Les bureaux vivent une bifurcation nette. Les actifs de première qualité, bien situés et récents, retrouvent des acquéreurs. Les bureaux secondaires, périphériques ou obsolètes au regard des normes énergétiques, restent sous pression et continuent de peser sur les SCPI qui y sont exposées. C’est particulièrement vrai en France, où certains marchés de périphérie affichent des taux de vacance élevés.
La logistique reste le segment le plus résilient sur l’ensemble du cycle. Le commerce en ligne et la relocalisation d’activités soutiennent la demande, tandis que le rythme des nouvelles constructions ralentit. Les loyers de première qualité progressent encore.
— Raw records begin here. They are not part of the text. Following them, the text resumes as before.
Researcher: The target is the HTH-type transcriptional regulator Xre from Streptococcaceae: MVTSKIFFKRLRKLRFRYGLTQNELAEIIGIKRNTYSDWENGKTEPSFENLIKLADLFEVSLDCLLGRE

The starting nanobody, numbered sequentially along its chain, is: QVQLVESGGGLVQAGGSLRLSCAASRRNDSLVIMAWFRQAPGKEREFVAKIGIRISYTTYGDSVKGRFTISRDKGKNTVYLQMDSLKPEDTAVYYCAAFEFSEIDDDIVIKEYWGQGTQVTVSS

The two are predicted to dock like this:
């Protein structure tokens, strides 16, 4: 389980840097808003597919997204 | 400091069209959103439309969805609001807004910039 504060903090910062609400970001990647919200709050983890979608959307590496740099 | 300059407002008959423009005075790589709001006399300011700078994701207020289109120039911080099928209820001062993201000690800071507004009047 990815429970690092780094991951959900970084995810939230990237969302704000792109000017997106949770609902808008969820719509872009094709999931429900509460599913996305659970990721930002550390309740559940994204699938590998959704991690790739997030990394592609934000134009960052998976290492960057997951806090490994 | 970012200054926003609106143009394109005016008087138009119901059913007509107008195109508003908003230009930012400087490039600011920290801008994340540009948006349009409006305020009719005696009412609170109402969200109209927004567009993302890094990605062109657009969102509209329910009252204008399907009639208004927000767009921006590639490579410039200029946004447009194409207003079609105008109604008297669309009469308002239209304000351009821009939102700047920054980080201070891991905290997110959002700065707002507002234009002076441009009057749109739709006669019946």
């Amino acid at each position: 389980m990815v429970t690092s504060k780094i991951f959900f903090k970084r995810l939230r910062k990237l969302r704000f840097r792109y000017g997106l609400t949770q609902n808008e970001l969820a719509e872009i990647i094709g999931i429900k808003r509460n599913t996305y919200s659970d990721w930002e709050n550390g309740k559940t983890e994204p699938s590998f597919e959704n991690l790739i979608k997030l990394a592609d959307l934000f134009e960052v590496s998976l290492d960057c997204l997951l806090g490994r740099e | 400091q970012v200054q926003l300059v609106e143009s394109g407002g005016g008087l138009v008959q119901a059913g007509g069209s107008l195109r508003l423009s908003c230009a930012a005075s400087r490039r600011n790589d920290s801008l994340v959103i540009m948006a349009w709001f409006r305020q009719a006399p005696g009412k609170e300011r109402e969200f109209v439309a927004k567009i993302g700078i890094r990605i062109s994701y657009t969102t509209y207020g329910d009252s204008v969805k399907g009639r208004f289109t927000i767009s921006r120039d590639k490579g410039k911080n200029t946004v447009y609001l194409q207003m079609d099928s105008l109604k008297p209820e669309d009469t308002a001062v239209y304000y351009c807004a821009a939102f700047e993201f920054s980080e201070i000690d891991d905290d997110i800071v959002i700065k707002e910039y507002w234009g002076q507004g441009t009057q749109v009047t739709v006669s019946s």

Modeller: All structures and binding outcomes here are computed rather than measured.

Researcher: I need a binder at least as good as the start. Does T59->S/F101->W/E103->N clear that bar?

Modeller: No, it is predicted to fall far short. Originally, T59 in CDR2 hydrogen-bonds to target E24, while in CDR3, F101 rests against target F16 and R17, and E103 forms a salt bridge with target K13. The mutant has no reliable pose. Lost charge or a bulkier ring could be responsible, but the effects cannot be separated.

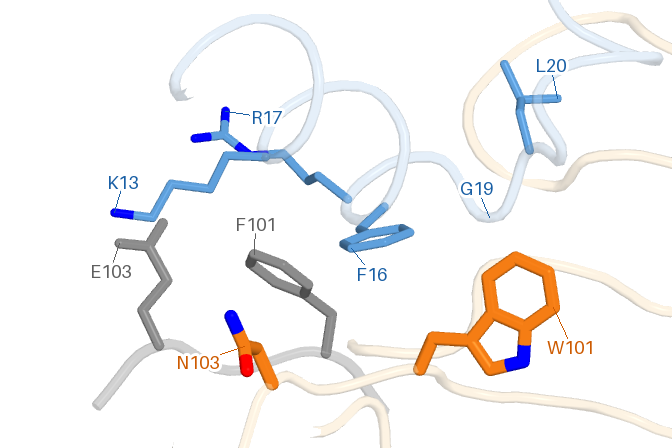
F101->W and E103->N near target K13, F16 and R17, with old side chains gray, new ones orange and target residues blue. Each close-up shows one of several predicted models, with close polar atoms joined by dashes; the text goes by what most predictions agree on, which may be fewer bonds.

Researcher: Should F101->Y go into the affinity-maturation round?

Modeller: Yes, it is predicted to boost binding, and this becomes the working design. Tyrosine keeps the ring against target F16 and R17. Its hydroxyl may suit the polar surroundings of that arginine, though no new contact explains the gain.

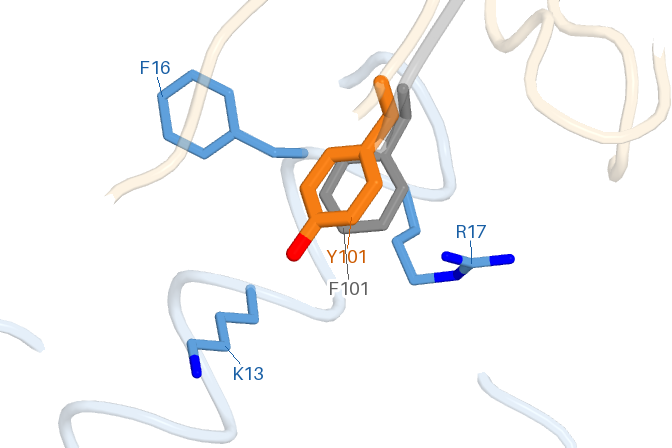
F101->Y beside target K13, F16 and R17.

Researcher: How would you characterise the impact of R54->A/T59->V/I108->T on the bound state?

L’hôtellerie profite d’un tourisme record et d’un vrai pouvoir de fixation des prix. Les commerces connaissent une résurgence sélective, portée par les retail parks et le commerce de proximité, dont les taux de vacance sont revenus à des points bas. La santé reste soutenue par le vieillissement de la population européenne, mais dépend fortement de la solidité des exploitants. Le résidentiel géré bénéficie d’une pénurie structurelle de logements dans plusieurs pays.
Une géographie qui compte plus que jamais
L’ouverture des SCPI à l’Europe a rebattu les cartes. La fiscalité des revenus étrangers, souvent plus douce pour un résident français, s’ajoute à une diversification qui protège des à-coups d’un marché national.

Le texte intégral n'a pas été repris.